==== Source material ====

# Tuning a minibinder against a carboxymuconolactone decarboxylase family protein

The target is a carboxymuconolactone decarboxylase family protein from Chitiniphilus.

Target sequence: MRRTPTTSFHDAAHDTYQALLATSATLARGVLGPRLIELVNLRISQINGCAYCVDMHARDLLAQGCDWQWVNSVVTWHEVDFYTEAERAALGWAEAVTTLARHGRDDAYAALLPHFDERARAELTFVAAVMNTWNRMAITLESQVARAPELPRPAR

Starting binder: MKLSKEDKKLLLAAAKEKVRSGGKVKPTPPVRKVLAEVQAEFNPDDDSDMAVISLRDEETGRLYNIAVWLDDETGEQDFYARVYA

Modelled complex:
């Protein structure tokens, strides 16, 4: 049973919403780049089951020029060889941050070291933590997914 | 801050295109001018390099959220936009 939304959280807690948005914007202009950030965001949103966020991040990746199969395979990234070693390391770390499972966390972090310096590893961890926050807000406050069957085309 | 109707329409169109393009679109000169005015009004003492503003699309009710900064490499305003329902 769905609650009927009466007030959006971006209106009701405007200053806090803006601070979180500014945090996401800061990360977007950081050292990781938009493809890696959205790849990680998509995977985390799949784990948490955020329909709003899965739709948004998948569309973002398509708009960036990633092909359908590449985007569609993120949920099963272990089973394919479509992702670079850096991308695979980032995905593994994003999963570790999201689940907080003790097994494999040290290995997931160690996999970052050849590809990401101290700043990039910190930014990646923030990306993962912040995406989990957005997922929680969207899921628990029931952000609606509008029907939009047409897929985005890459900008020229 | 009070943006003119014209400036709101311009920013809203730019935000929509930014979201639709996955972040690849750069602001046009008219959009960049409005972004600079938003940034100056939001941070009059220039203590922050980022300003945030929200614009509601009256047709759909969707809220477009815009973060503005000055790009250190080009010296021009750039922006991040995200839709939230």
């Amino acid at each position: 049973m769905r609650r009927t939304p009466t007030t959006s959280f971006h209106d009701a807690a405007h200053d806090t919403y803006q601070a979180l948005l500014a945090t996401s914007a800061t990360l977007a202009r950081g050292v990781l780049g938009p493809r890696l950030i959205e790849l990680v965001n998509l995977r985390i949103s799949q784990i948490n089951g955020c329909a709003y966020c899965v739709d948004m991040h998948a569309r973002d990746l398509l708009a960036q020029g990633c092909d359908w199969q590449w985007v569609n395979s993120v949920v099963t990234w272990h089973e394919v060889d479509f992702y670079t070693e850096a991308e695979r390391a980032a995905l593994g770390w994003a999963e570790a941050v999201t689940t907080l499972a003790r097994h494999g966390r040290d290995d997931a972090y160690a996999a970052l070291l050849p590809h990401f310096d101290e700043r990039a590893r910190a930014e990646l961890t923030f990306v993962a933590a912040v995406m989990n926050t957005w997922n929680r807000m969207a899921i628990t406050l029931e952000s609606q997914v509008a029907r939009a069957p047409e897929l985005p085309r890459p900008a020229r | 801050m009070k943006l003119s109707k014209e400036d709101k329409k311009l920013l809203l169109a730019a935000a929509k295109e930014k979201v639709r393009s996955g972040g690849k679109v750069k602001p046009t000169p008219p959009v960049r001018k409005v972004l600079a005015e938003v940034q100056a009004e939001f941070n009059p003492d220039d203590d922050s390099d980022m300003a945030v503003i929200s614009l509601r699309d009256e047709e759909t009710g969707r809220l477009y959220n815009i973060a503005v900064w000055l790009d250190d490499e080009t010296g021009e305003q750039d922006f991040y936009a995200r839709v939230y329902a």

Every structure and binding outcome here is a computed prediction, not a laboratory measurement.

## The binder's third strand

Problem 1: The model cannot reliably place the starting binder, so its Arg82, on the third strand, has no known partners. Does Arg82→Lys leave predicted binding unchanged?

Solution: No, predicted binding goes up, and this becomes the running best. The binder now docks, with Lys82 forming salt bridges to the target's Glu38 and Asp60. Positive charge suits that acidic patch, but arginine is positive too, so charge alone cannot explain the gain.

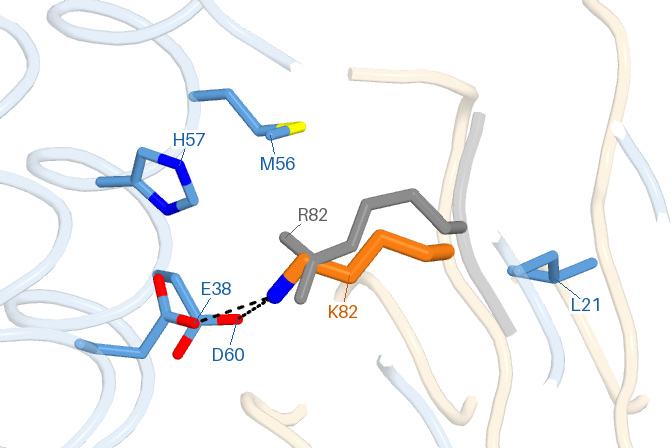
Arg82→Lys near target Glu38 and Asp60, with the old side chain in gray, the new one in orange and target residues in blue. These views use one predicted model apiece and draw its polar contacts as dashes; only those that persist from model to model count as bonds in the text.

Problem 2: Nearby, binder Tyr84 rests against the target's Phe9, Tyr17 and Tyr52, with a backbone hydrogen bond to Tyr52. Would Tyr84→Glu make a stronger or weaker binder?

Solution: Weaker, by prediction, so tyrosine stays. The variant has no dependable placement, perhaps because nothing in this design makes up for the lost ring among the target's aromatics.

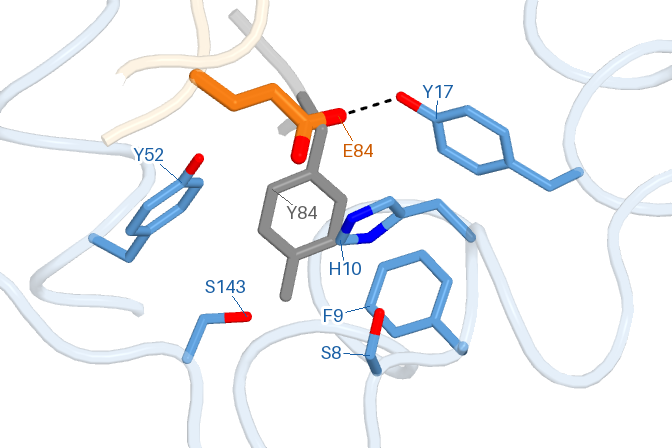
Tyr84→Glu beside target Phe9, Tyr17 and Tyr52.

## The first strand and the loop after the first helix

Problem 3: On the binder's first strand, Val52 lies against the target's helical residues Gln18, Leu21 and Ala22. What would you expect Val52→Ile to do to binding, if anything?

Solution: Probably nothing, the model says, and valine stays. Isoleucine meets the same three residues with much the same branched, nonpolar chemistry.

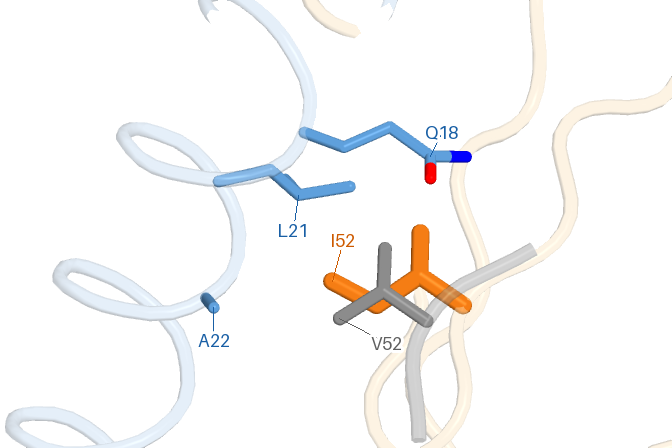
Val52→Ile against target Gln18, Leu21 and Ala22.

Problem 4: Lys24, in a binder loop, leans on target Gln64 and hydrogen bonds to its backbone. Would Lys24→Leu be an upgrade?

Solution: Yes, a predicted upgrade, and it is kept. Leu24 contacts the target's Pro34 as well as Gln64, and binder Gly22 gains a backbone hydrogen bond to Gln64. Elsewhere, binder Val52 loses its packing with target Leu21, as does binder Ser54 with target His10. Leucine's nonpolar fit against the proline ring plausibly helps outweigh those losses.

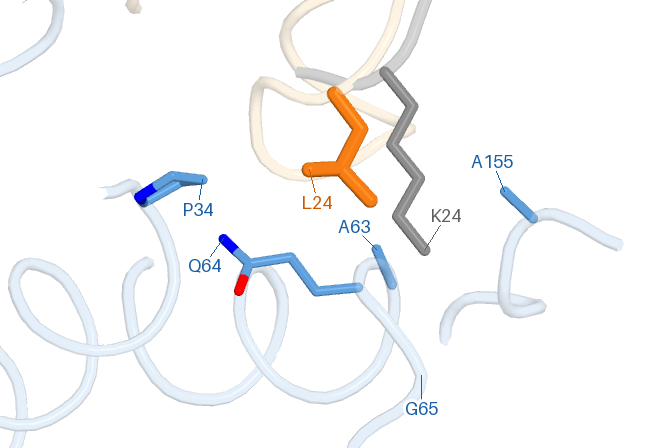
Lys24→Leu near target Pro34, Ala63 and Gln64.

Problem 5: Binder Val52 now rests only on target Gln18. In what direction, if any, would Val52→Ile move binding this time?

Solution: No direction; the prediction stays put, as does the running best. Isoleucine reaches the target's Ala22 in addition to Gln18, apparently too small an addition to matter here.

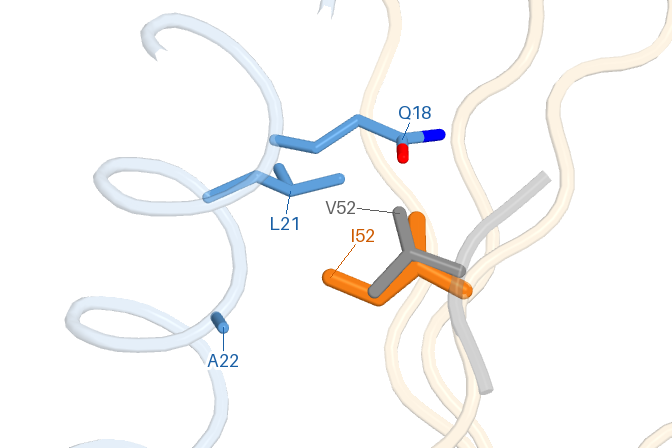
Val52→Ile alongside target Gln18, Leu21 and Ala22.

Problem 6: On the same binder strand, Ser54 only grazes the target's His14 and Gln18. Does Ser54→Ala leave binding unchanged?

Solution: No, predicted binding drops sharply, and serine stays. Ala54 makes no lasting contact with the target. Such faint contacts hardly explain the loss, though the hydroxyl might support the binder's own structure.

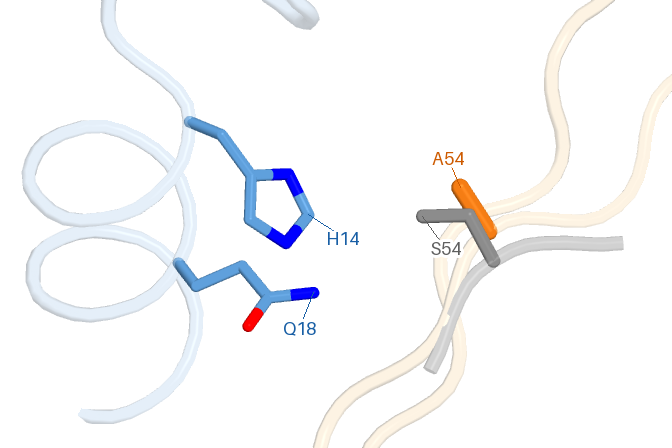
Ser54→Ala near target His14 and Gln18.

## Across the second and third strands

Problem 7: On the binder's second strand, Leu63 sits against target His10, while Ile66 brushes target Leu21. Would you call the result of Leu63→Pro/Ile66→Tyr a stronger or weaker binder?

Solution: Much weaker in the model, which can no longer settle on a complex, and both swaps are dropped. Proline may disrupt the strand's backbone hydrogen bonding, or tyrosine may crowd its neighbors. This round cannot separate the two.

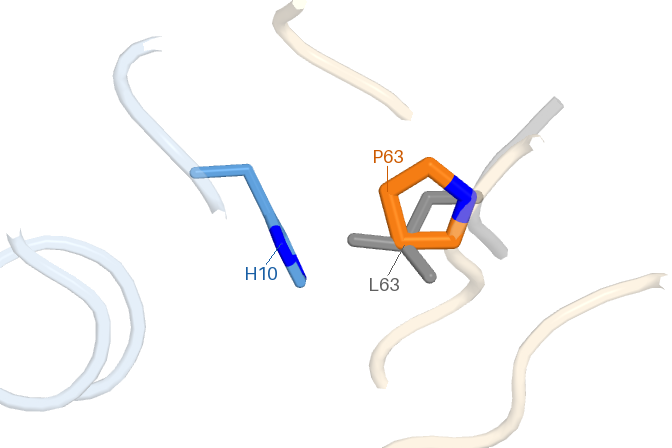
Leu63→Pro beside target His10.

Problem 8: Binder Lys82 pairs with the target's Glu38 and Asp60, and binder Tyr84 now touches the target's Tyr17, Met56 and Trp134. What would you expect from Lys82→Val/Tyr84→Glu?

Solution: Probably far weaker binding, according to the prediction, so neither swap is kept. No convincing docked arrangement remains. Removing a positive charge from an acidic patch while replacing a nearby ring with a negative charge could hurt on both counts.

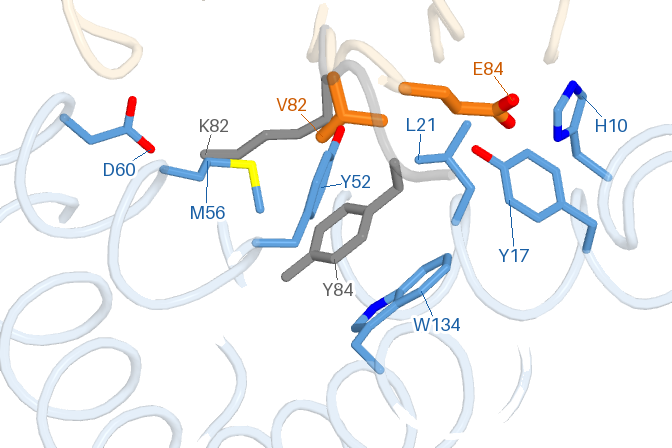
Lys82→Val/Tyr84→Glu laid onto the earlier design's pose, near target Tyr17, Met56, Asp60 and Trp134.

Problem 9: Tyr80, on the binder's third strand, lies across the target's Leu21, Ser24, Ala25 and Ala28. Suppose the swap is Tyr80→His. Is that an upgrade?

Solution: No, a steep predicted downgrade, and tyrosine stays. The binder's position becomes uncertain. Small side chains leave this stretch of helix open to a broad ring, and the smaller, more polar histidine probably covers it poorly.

====

What to do :: Working from the material above, transcribe it exactly while omitting pictures.

Solution for this problem ::
# Tuning a minibinder against a carboxymuconolactone decarboxylase family protein

The target is a carboxymuconolactone decarboxylase family protein from Chitiniphilus.

Target sequence: MRRTPTTSFHDAAHDTYQALLATSATLARGVLGPRLIELVNLRISQINGCAYCVDMHARDLLAQGCDWQWVNSVVTWHEVDFYTEAERAALGWAEAVTTLARHGRDDAYAALLPHFDERARAELTFVAAVMNTWNRMAITLESQVARAPELPRPAR

Starting binder: MKLSKEDKKLLLAAAKEKVRSGGKVKPTPPVRKVLAEVQAEFNPDDDSDMAVISLRDEETGRLYNIAVWLDDETGEQDFYARVYA

Modelled complex:
């Protein structure tokens, strides 16, 4: 049973919403780049089951020029060889941050070291933590997914 | 801050295109001018390099959220936009 939304959280807690948005914007202009950030965001949103966020991040990746199969395979990234070693390391770390499972966390972090310096590893961890926050807000406050069957085309 | 109707329409169109393009679109000169005015009004003492503003699309009710900064490499305003329902 769905609650009927009466007030959006971006209106009701405007200053806090803006601070979180500014945090996401800061990360977007950081050292990781938009493809890696959205790849990680998509995977985390799949784990948490955020329909709003899965739709948004998948569309973002398509708009960036990633092909359908590449985007569609993120949920099963272990089973394919479509992702670079850096991308695979980032995905593994994003999963570790999201689940907080003790097994494999040290290995997931160690996999970052050849590809990401101290700043990039910190930014990646923030990306993962912040995406989990957005997922929680969207899921628990029931952000609606509008029907939009047409897929985005890459900008020229 | 009070943006003119014209400036709101311009920013809203730019935000929509930014979201639709996955972040690849750069602001046009008219959009960049409005972004600079938003940034100056939001941070009059220039203590922050980022300003945030929200614009509601009256047709759909969707809220477009815009973060503005000055790009250190080009010296021009750039922006991040995200839709939230």
């Amino acid at each position: 049973m769905r609650r009927t939304p009466t007030t959006s959280f971006h209106d009701a807690a405007h200053d806090t919403y803006q601070a979180l948005l500014a945090t996401s914007a800061t990360l977007a202009r950081g050292v990781l780049g938009p493809r890696l950030i959205e790849l990680v965001n998509l995977r985390i949103s799949q784990i948490n089951g955020c329909a709003y966020c899965v739709d948004m991040h998948a569309r973002d990746l398509l708009a960036q020029g990633c092909d359908w199969q590449w985007v569609n395979s993120v949920v099963t990234w272990h089973e394919v060889d479509f992702y670079t070693e850096a991308e695979r390391a980032a995905l593994g770390w994003a999963e570790a941050v999201t689940t907080l499972a003790r097994h494999g966390r040290d290995d997931a972090y160690a996999a970052l070291l050849p590809h990401f310096d101290e700043r990039a590893r910190a930014e990646l961890t923030f990306v993962a933590a912040v995406m989990n926050t957005w997922n929680r807000m969207a899921i628990t406050l029931e952000s609606q997914v509008a029907r939009a069957p047409e897929l985005p085309r890459p900008a020229r | 801050m009070k943006l003119s109707k014209e400036d709101k329409k311009l920013l809203l169109a730019a935000a929509k295109e930014k979201v639709r393009s996955g972040g690849k679109v750069k602001p046009t000169p008219p959009v960049r001018k409005v972004l600079a005015e938003v940034q100056a009004e939001f941070n009059p003492d220039d203590d922050s390099d980022m300003a945030v503003i929200s614009l509601r699309d009256e047709e759909t009710g969707r809220l477009y959220n815009i973060a503005v900064w000055l790009d250190d490499e080009t010296g021009e305003q750039d922006f991040y936009a995200r839709v939230y329902a």

Every structure and binding outcome here is a computed prediction, not a laboratory measurement.

## The binder's third strand

Problem 1: The model cannot reliably place the starting binder, so its Arg82, on the third strand, has no known partners. Does Arg82→Lys leave predicted binding unchanged?

Solution: No, predicted binding goes up, and this becomes the running best. The binder now docks, with Lys82 forming salt bridges to the target's Glu38 and Asp60. Positive charge suits that acidic patch, but arginine is positive too, so charge alone cannot explain the gain.

Arg82→Lys near target Glu38 and Asp60, with the old side chain in gray, the new one in orange and target residues in blue. These views use one predicted model apiece and draw its polar contacts as dashes; only those that persist from model to model count as bonds in the text.

Problem 2: Nearby, binder Tyr84 rests against the target's Phe9, Tyr17 and Tyr52, with a backbone hydrogen bond to Tyr52. Would Tyr84→Glu make a stronger or weaker binder?

Solution: Weaker, by prediction, so tyrosine stays. The variant has no dependable placement, perhaps because nothing in this design makes up for the lost ring among the target's aromatics.

Tyr84→Glu beside target Phe9, Tyr17 and Tyr52.

## The first strand and the loop after the first helix

Problem 3: On the binder's first strand, Val52 lies against the target's helical residues Gln18, Leu21 and Ala22. What would you expect Val52→Ile to do to binding, if anything?

Solution: Probably nothing, the model says, and valine stays. Isoleucine meets the same three residues with much the same branched, nonpolar chemistry.

Val52→Ile against target Gln18, Leu21 and Ala22.

Problem 4: Lys24, in a binder loop, leans on target Gln64 and hydrogen bonds to its backbone. Would Lys24→Leu be an upgrade?

Solution: Yes, a predicted upgrade, and it is kept. Leu24 contacts the target's Pro34 as well as Gln64, and binder Gly22 gains a backbone hydrogen bond to Gln64. Elsewhere, binder Val52 loses its packing with target Leu21, as does binder Ser54 with target His10. Leucine's nonpolar fit against the proline ring plausibly helps outweigh those losses.

Lys24→Leu near target Pro34, Ala63 and Gln64.

Problem 5: Binder Val52 now rests only on target Gln18. In what direction, if any, would Val52→Ile move binding this time?

Solution: No direction; the prediction stays put, as does the running best. Isoleucine reaches the target's Ala22 in addition to Gln18, apparently too small an addition to matter here.

Val52→Ile alongside target Gln18, Leu21 and Ala22.

Problem 6: On the same binder strand, Ser54 only grazes the target's His14 and Gln18. Does Ser54→Ala leave binding unchanged?

Solution: No, predicted binding drops sharply, and serine stays. Ala54 makes no lasting contact with the target. Such faint contacts hardly explain the loss, though the hydroxyl might support the binder's own structure.

Ser54→Ala near target His14 and Gln18.

## Across the second and third strands

Problem 7: On the binder's second strand, Leu63 sits against target His10, while Ile66 brushes target Leu21. Would you call the result of Leu63→Pro/Ile66→Tyr a stronger or weaker binder?

Solution: Much weaker in the model, which can no longer settle on a complex, and both swaps are dropped. Proline may disrupt the strand's backbone hydrogen bonding, or tyrosine may crowd its neighbors. This round cannot separate the two.

Leu63→Pro beside target His10.

Problem 8: Binder Lys82 pairs with the target's Glu38 and Asp60, and binder Tyr84 now touches the target's Tyr17, Met56 and Trp134. What would you expect from Lys82→Val/Tyr84→Glu?

Solution: Probably far weaker binding, according to the prediction, so neither swap is kept. No convincing docked arrangement remains. Removing a positive charge from an acidic patch while replacing a nearby ring with a negative charge could hurt on both counts.

Lys82→Val/Tyr84→Glu laid onto the earlier design's pose, near target Tyr17, Met56, Asp60 and Trp134.

Problem 9: Tyr80, on the binder's third strand, lies across the target's Leu21, Ser24, Ala25 and Ala28. Suppose the swap is Tyr80→His. Is that an upgrade?

Solution: No, a steep predicted downgrade, and tyrosine stays. The binder's position becomes uncertain. Small side chains leave this stretch of helix open to a broad ring, and the smaller, more polar histidine probably covers it poorly.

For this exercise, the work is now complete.